Segment Open

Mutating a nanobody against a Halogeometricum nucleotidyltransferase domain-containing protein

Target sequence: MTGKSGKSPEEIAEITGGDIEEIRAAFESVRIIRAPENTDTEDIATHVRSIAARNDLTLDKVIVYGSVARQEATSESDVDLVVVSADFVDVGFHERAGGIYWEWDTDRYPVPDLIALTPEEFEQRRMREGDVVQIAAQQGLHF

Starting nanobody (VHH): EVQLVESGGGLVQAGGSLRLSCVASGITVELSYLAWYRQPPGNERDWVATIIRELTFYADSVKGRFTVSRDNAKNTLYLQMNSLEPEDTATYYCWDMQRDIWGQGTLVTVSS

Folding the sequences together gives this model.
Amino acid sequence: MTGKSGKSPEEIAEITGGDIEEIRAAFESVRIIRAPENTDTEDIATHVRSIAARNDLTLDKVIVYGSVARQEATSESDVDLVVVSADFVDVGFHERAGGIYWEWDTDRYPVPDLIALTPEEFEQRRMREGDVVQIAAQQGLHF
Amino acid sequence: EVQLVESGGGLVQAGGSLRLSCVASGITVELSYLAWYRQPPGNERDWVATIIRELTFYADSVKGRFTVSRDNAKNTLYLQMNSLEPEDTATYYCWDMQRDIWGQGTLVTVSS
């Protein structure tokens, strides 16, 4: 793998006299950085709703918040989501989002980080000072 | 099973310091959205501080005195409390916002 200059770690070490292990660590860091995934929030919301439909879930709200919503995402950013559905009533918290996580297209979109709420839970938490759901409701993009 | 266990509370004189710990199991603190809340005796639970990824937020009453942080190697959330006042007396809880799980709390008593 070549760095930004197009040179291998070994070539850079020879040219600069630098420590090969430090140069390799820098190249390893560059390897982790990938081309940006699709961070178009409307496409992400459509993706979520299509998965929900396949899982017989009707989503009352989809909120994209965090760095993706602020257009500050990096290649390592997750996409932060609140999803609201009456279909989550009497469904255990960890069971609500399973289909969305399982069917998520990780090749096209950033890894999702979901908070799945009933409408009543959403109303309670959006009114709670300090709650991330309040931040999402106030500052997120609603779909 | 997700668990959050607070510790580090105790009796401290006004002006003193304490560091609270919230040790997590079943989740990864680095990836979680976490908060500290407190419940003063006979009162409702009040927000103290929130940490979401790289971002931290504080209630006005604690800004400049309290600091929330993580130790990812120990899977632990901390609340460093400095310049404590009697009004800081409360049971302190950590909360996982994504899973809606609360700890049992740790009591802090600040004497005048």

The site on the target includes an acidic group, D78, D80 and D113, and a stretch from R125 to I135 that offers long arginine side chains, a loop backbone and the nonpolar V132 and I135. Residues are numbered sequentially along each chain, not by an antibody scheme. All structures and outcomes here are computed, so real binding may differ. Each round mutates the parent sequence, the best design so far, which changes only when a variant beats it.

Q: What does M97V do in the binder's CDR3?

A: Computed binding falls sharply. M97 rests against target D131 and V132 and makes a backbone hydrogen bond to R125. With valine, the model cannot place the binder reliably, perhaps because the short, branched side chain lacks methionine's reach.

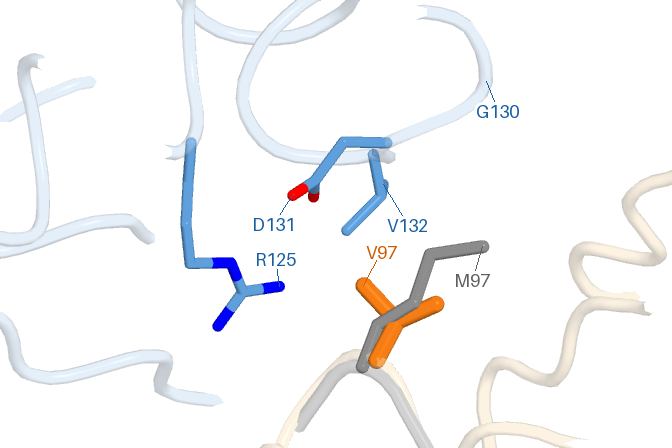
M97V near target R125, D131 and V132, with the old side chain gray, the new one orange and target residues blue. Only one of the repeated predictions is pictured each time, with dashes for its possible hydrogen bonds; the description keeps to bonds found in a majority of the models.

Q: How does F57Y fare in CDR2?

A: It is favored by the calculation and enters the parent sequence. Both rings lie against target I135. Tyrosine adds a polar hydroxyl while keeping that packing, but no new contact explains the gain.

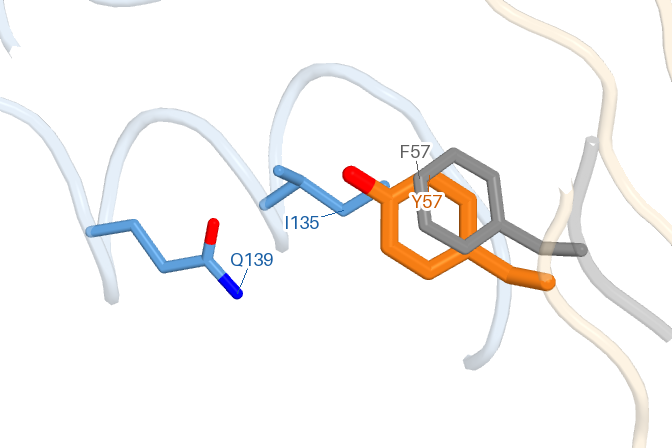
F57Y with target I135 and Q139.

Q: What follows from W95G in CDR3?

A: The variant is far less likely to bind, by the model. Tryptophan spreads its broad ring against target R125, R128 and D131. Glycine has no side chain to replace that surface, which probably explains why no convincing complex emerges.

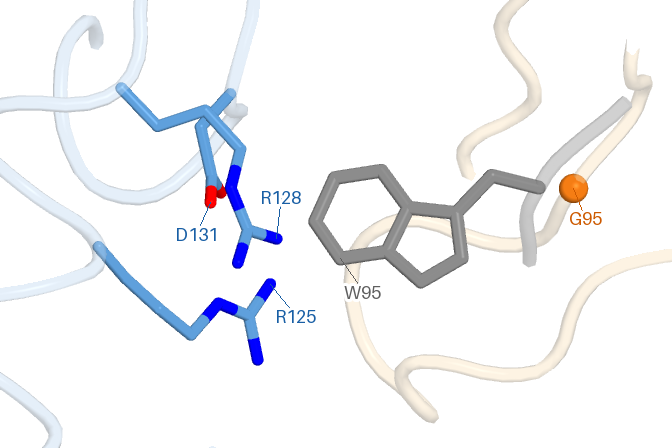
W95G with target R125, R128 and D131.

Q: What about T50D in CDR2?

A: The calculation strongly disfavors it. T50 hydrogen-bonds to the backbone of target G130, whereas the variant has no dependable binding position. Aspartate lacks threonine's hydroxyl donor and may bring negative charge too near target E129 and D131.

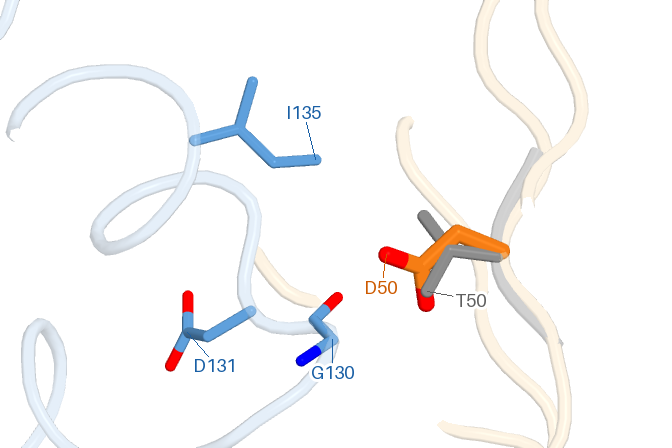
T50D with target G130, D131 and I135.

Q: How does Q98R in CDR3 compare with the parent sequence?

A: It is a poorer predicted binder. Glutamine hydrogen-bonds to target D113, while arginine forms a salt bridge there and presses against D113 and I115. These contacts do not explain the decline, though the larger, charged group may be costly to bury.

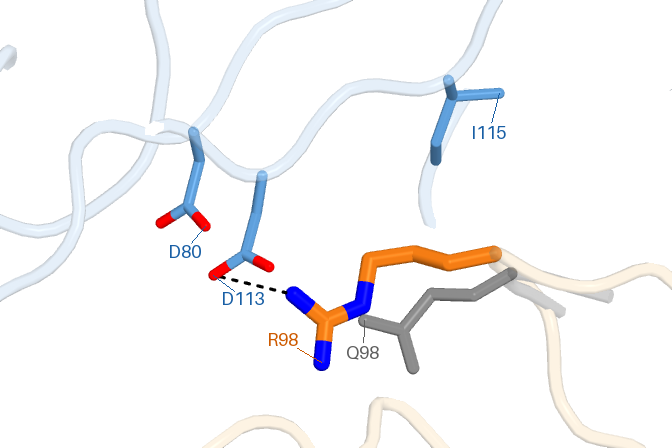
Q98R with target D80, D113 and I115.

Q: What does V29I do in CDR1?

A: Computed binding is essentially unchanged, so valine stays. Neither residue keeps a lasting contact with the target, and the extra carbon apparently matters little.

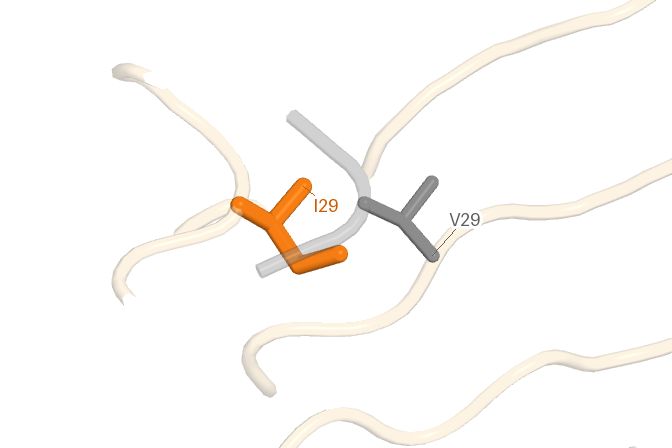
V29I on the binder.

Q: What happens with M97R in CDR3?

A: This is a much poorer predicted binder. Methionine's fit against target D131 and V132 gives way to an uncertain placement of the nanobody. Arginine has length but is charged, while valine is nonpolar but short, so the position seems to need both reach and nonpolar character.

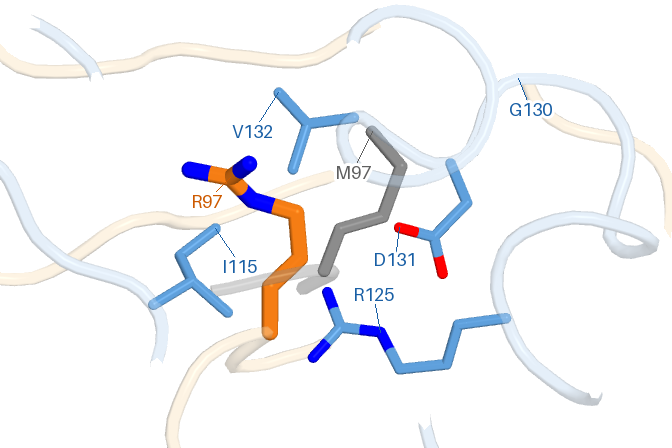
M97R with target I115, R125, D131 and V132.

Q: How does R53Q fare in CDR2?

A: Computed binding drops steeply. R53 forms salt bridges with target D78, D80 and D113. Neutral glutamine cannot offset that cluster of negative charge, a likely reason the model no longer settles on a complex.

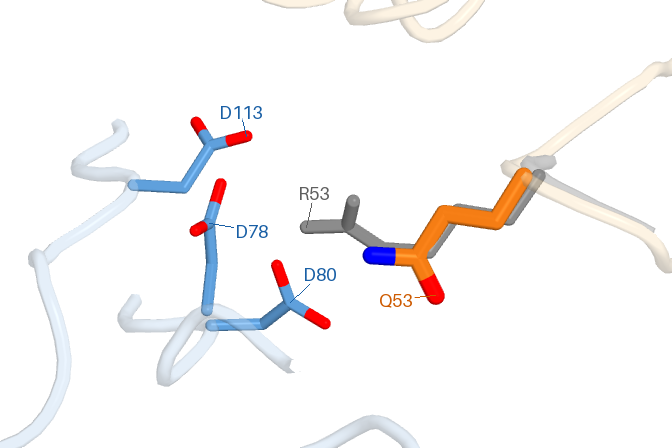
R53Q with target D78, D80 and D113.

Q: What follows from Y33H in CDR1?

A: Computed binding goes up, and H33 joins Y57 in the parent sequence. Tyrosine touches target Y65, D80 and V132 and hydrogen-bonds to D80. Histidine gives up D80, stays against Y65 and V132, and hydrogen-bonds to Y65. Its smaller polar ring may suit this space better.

Segment Closed

• ABOUT THIS TASK:
Lines holding "does": give how many there are in the entries above, and nothing more.

• SOLUTION:
5